Task description ::
Transcribe each line of the material exactly as it stands.

Start of Block

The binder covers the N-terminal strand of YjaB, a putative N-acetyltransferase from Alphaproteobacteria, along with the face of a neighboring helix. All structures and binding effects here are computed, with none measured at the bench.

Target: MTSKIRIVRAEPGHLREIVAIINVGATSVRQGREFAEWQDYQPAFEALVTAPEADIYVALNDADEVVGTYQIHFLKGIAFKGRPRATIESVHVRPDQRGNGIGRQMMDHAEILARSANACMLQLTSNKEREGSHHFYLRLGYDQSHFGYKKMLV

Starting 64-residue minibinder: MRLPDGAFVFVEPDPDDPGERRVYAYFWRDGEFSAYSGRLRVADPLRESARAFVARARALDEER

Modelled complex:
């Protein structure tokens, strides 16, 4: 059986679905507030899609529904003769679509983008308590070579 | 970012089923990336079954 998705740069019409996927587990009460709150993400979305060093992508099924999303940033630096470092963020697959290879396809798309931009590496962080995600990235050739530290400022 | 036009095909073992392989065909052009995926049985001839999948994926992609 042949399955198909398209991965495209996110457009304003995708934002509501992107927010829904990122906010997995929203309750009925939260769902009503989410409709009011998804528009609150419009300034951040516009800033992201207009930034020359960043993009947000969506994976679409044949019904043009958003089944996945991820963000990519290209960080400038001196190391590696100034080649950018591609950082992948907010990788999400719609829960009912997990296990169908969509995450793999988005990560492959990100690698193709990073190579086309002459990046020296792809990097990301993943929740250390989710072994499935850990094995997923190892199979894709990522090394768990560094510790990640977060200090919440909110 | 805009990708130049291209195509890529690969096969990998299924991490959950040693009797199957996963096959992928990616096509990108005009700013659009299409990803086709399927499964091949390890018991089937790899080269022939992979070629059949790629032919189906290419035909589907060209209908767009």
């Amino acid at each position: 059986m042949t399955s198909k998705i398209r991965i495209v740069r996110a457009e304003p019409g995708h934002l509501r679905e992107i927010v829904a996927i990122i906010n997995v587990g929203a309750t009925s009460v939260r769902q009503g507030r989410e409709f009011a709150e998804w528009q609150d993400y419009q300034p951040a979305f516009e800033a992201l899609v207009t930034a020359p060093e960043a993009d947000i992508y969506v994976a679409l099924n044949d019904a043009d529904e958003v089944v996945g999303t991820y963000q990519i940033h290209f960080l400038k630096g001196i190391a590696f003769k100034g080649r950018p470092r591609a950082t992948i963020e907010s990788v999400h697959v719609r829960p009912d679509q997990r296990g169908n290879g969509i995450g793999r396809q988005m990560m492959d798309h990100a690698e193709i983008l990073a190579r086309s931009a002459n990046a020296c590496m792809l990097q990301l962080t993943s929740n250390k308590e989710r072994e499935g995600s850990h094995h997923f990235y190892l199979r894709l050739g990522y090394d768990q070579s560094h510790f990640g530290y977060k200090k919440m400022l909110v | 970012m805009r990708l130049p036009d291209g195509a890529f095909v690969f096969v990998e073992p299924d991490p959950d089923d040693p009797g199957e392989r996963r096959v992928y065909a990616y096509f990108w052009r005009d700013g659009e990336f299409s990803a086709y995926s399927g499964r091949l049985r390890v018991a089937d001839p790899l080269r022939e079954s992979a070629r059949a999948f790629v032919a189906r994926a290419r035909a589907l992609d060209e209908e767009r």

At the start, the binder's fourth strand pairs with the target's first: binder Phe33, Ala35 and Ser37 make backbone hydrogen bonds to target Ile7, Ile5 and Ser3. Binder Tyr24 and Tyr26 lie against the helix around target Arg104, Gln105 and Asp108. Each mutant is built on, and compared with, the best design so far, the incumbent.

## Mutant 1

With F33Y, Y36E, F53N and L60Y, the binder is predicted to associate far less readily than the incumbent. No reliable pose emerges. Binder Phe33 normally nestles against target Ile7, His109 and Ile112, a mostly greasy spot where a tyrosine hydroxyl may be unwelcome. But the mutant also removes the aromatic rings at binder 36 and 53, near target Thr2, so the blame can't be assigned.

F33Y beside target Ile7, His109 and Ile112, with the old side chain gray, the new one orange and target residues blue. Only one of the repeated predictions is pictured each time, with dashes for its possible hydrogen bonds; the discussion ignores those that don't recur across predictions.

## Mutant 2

End of Block

Result for this task ::
The binder covers the N-terminal strand of YjaB, a putative N-acetyltransferase from Alphaproteobacteria, along with the face of a neighboring helix. All structures and binding effects here are computed, with none measured at the bench.

Target: MTSKIRIVRAEPGHLREIVAIINVGATSVRQGREFAEWQDYQPAFEALVTAPEADIYVALNDADEVVGTYQIHFLKGIAFKGRPRATIESVHVRPDQRGNGIGRQMMDHAEILARSANACMLQLTSNKEREGSHHFYLRLGYDQSHFGYKKMLV

Starting 64-residue minibinder: MRLPDGAFVFVEPDPDDPGERRVYAYFWRDGEFSAYSGRLRVADPLRESARAFVARARALDEER

Modelled complex:
């Protein structure tokens, strides 16, 4: 059986679905507030899609529904003769679509983008308590070579 | 970012089923990336079954 998705740069019409996927587990009460709150993400979305060093992508099924999303940033630096470092963020697959290879396809798309931009590496962080995600990235050739530290400022 | 036009095909073992392989065909052009995926049985001839999948994926992609 042949399955198909398209991965495209996110457009304003995708934002509501992107927010829904990122906010997995929203309750009925939260769902009503989410409709009011998804528009609150419009300034951040516009800033992201207009930034020359960043993009947000969506994976679409044949019904043009958003089944996945991820963000990519290209960080400038001196190391590696100034080649950018591609950082992948907010990788999400719609829960009912997990296990169908969509995450793999988005990560492959990100690698193709990073190579086309002459990046020296792809990097990301993943929740250390989710072994499935850990094995997923190892199979894709990522090394768990560094510790990640977060200090919440909110 | 805009990708130049291209195509890529690969096969990998299924991490959950040693009797199957996963096959992928990616096509990108005009700013659009299409990803086709399927499964091949390890018991089937790899080269022939992979070629059949790629032919189906290419035909589907060209209908767009």
């Amino acid at each position: 059986m042949t399955s198909k998705i398209r991965i495209v740069r996110a457009e304003p019409g995708h934002l509501r679905e992107i927010v829904a996927i990122i906010n997995v587990g929203a309750t009925s009460v939260r769902q009503g507030r989410e409709f009011a709150e998804w528009q609150d993400y419009q300034p951040a979305f516009e800033a992201l899609v207009t930034a020359p060093e960043a993009d947000i992508y969506v994976a679409l099924n044949d019904a043009d529904e958003v089944v996945g999303t991820y963000q990519i940033h290209f960080l400038k630096g001196i190391a590696f003769k100034g080649r950018p470092r591609a950082t992948i963020e907010s990788v999400h697959v719609r829960p009912d679509q997990r296990g169908n290879g969509i995450g793999r396809q988005m990560m492959d798309h990100a690698e193709i983008l990073a190579r086309s931009a002459n990046a020296c590496m792809l990097q990301l962080t993943s929740n250390k308590e989710r072994e499935g995600s850990h094995h997923f990235y190892l199979r894709l050739g990522y090394d768990q070579s560094h510790f990640g530290y977060k200090k919440m400022l909110v | 970012m805009r990708l130049p036009d291209g195509a890529f095909v690969f096969v990998e073992p299924d991490p959950d089923d040693p009797g199957e392989r996963r096959v992928y065909a990616y096509f990108w052009r005009d700013g659009e990336f299409s990803a086709y995926s399927g499964r091949l049985r390890v018991a089937d001839p790899l080269r022939e079954s992979a070629r059949a999948f790629v032919a189906r994926a290419r035909a589907l992609d060209e209908e767009r």

At the start, the binder's fourth strand pairs with the target's first: binder Phe33, Ala35 and Ser37 make backbone hydrogen bonds to target Ile7, Ile5 and Ser3. Binder Tyr24 and Tyr26 lie against the helix around target Arg104, Gln105 and Asp108. Each mutant is built on, and compared with, the best design so far, the incumbent.

## Mutant 1

With F33Y, Y36E, F53N and L60Y, the binder is predicted to associate far less readily than the incumbent. No reliable pose emerges. Binder Phe33 normally nestles against target Ile7, His109 and Ile112, a mostly greasy spot where a tyrosine hydroxyl may be unwelcome. But the mutant also removes the aromatic rings at binder 36 and 53, near target Thr2, so the blame can't be assigned.

F33Y beside target Ile7, His109 and Ile112, with the old side chain gray, the new one orange and target residues blue. Only one of the repeated predictions is pictured each time, with dashes for its possible hydrogen bonds; the discussion ignores those that don't recur across predictions.

## Mutant 2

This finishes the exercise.